Europe Tells G20 To Tackle Tech Firm Taxation

digital tax

Europe has long sought to make very profitable Big Tech companies conducting business through the web pay tax where they sell their offerings instead of in tax havens. The continent now wants global financial leaders to make taxing digital giants a priority in 2020, Reuters reported.

Central bank governors, as well as finance ministers, of the 20 biggest economies of the world — the G20 — meet in Riyadh later this month to talk about work on the tax rules by the Organisation for Economic Cooperation and Development (OECD), among other topics.

“We need to give the highest priority to finding global solutions to address the taxation of the digital economy and the remaining Base Erosion and Profit Shifting issues,” read a document detailing the position of all G20 EU members as well as the U.K., which is no longer part of the European Union.

The OECD is reportedly seeking to come to an agreement of the details on how much and where to tax large retail companies by July and have a complete accord in position by the conclusion of this year.

Politicians in the bloc are reportedly angry that a Big Tech firm such as Google, which has annual revenue in excess of $160 billion, has had an effective tax rate in the single digits on its non-American profits.

In separate news, France will delay payment requirements on its newly levied digital services tax aimed at Big Tech firms such as Google and Facebook because of a dispute with the U.S. over the matter.

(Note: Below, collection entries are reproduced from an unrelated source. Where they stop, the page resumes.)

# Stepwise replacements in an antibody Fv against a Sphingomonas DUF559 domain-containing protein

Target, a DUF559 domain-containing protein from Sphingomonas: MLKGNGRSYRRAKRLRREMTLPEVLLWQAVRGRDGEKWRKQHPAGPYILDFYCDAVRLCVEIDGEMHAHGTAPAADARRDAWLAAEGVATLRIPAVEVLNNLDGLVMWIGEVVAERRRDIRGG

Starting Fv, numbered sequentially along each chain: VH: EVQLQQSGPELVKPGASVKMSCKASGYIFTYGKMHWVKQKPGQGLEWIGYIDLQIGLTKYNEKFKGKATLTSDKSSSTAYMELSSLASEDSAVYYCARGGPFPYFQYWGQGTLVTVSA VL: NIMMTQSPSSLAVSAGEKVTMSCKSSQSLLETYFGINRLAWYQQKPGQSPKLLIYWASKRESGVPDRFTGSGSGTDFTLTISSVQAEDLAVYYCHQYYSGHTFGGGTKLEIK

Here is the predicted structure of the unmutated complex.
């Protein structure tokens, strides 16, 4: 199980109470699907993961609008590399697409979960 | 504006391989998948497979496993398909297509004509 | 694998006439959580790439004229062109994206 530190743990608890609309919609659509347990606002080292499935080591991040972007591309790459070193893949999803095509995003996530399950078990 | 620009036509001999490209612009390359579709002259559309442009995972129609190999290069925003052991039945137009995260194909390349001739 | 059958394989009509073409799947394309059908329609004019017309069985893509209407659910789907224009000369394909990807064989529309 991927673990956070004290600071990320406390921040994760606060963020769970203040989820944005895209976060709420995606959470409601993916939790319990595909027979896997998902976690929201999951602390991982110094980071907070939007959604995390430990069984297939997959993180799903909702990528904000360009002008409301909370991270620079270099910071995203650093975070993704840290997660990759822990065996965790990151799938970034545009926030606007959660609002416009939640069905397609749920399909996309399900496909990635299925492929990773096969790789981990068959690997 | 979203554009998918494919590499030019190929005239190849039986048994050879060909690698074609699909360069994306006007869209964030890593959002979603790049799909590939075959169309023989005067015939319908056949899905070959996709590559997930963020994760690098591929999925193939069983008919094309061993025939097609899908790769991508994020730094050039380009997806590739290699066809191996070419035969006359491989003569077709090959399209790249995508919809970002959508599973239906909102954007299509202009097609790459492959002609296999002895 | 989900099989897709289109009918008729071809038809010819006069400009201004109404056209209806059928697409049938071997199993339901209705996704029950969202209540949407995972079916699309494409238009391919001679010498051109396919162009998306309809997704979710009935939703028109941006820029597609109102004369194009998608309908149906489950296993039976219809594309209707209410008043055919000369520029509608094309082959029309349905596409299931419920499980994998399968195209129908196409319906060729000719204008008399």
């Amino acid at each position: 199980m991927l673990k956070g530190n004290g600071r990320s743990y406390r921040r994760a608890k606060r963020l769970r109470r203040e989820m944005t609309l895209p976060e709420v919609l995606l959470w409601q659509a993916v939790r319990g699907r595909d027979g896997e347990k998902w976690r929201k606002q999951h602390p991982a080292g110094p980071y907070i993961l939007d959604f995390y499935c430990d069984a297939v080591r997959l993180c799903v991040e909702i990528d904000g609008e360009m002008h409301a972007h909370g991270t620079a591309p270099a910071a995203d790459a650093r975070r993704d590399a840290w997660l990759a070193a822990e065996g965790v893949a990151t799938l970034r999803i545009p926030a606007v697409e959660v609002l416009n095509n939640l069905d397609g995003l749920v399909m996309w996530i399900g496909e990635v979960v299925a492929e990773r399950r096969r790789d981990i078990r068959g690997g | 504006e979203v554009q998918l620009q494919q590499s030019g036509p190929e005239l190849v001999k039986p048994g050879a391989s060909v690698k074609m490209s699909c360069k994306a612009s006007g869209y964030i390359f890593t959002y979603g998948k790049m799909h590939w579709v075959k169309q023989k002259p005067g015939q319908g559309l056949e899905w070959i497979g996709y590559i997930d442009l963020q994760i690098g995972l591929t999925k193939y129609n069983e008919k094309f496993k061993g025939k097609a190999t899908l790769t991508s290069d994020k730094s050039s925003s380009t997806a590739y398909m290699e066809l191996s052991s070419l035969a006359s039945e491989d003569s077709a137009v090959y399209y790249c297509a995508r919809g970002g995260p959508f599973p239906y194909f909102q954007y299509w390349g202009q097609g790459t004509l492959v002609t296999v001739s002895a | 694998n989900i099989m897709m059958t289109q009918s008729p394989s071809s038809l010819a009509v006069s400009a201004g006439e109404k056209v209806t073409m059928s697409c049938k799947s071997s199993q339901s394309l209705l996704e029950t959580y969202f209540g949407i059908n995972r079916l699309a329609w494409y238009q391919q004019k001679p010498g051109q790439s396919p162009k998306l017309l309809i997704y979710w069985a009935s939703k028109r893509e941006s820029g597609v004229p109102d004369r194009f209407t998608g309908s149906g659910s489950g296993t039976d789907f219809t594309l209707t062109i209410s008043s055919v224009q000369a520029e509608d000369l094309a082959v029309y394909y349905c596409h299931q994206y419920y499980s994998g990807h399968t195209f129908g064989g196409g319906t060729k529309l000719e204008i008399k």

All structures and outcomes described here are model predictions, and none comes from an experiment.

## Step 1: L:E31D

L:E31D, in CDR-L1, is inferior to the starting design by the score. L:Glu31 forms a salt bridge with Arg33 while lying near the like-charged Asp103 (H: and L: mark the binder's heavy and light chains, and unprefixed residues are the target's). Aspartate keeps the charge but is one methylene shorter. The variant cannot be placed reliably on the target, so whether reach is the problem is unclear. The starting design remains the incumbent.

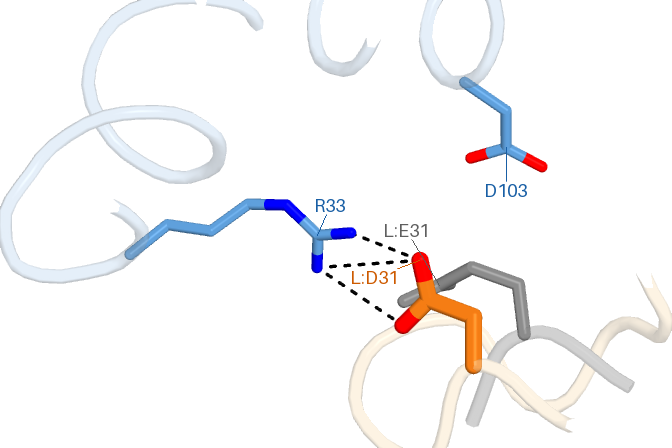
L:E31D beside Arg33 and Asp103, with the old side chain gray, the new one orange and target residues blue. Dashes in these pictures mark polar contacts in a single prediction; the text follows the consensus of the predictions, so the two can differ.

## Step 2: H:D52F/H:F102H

The payments were due in April, and Washington took issue with the tax, saying it is discriminatory and unfair toward the United States. American officials threatened to tack on tariffs onto some French goods over the tax.

A French source told Reuters per a report in January, “What we’re proposing is to give ourselves time and to show our goodwill, to postpone the remaining payments to December.”

France will take time to allow for larger negotiations to take place at the OECD, and to rewrite international tax legislation.